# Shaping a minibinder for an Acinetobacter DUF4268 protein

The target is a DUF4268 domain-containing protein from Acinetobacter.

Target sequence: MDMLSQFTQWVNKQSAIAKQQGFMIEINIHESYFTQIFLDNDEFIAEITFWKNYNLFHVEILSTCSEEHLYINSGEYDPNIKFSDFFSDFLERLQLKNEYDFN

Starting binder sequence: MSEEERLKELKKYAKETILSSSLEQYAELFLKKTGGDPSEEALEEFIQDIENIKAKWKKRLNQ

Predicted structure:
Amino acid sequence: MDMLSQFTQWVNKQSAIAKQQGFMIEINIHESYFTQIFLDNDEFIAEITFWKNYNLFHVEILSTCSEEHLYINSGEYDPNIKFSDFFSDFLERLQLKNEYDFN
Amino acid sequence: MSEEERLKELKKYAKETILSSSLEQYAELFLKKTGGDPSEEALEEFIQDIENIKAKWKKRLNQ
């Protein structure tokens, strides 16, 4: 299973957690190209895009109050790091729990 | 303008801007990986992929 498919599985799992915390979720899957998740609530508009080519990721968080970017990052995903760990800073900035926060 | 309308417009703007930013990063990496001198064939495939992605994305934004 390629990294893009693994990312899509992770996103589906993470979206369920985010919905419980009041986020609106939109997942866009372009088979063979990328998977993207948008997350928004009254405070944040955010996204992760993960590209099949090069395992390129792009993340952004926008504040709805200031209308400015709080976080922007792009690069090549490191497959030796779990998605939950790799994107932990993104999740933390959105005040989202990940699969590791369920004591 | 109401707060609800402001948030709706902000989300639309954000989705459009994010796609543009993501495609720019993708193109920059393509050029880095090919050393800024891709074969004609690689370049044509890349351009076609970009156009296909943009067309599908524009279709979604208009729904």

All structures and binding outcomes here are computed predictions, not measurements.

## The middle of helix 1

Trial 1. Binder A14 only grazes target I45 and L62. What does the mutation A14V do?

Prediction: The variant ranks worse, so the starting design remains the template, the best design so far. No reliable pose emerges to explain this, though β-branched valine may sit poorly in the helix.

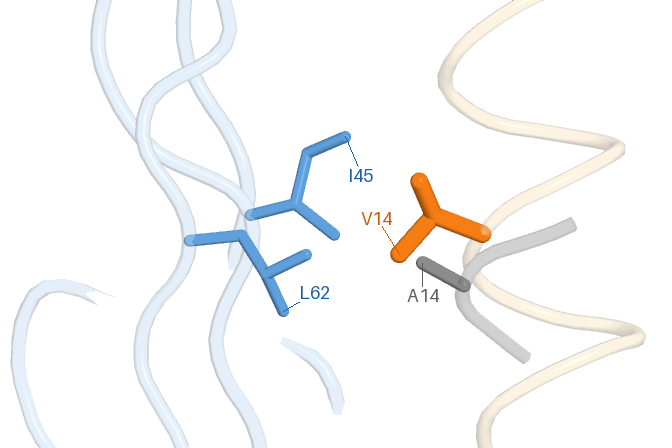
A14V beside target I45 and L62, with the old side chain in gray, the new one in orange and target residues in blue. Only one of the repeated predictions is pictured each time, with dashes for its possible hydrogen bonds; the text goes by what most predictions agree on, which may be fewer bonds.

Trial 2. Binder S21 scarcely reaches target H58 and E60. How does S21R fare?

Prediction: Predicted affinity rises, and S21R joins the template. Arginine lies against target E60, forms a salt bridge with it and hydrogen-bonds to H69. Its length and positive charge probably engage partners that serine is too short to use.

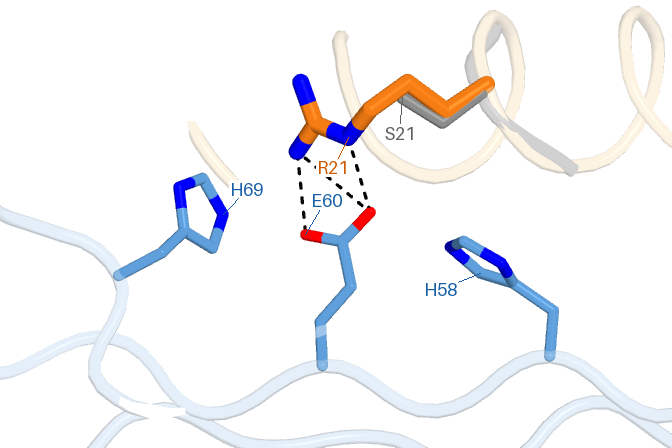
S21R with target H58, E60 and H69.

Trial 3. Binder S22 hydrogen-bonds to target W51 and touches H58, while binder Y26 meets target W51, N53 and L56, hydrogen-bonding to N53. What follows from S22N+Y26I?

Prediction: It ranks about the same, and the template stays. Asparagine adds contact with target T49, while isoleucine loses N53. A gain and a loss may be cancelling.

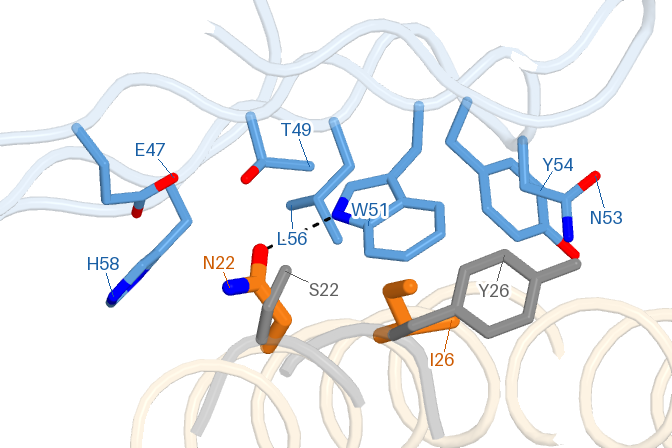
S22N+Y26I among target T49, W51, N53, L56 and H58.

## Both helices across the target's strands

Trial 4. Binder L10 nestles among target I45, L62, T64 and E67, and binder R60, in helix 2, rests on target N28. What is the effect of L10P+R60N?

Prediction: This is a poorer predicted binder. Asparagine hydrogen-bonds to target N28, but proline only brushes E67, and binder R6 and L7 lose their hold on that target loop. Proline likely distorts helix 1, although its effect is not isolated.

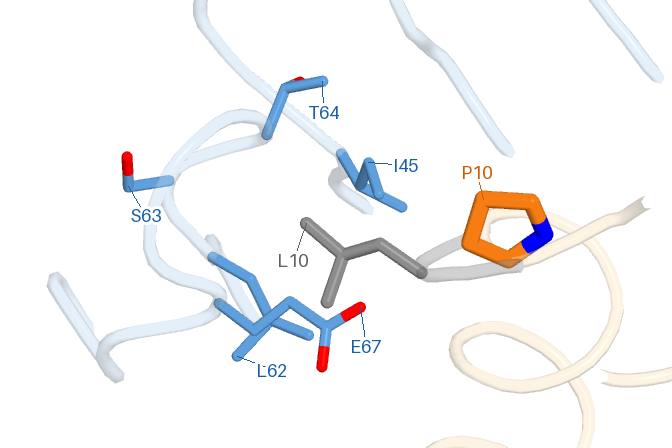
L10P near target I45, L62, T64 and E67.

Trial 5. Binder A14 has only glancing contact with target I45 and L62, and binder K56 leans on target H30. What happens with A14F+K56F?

----

» Assignment:
Only the last part of the records is wanted. Repeat it exactly, beginning at the line containing "L10P near target I45, L62, T64 and E67." and ending at the final line.

» Response below:
L10P near target I45, L62, T64 and E67.

Trial 5. Binder A14 has only glancing contact with target I45 and L62, and binder K56 leans on target H30. What happens with A14F+K56F?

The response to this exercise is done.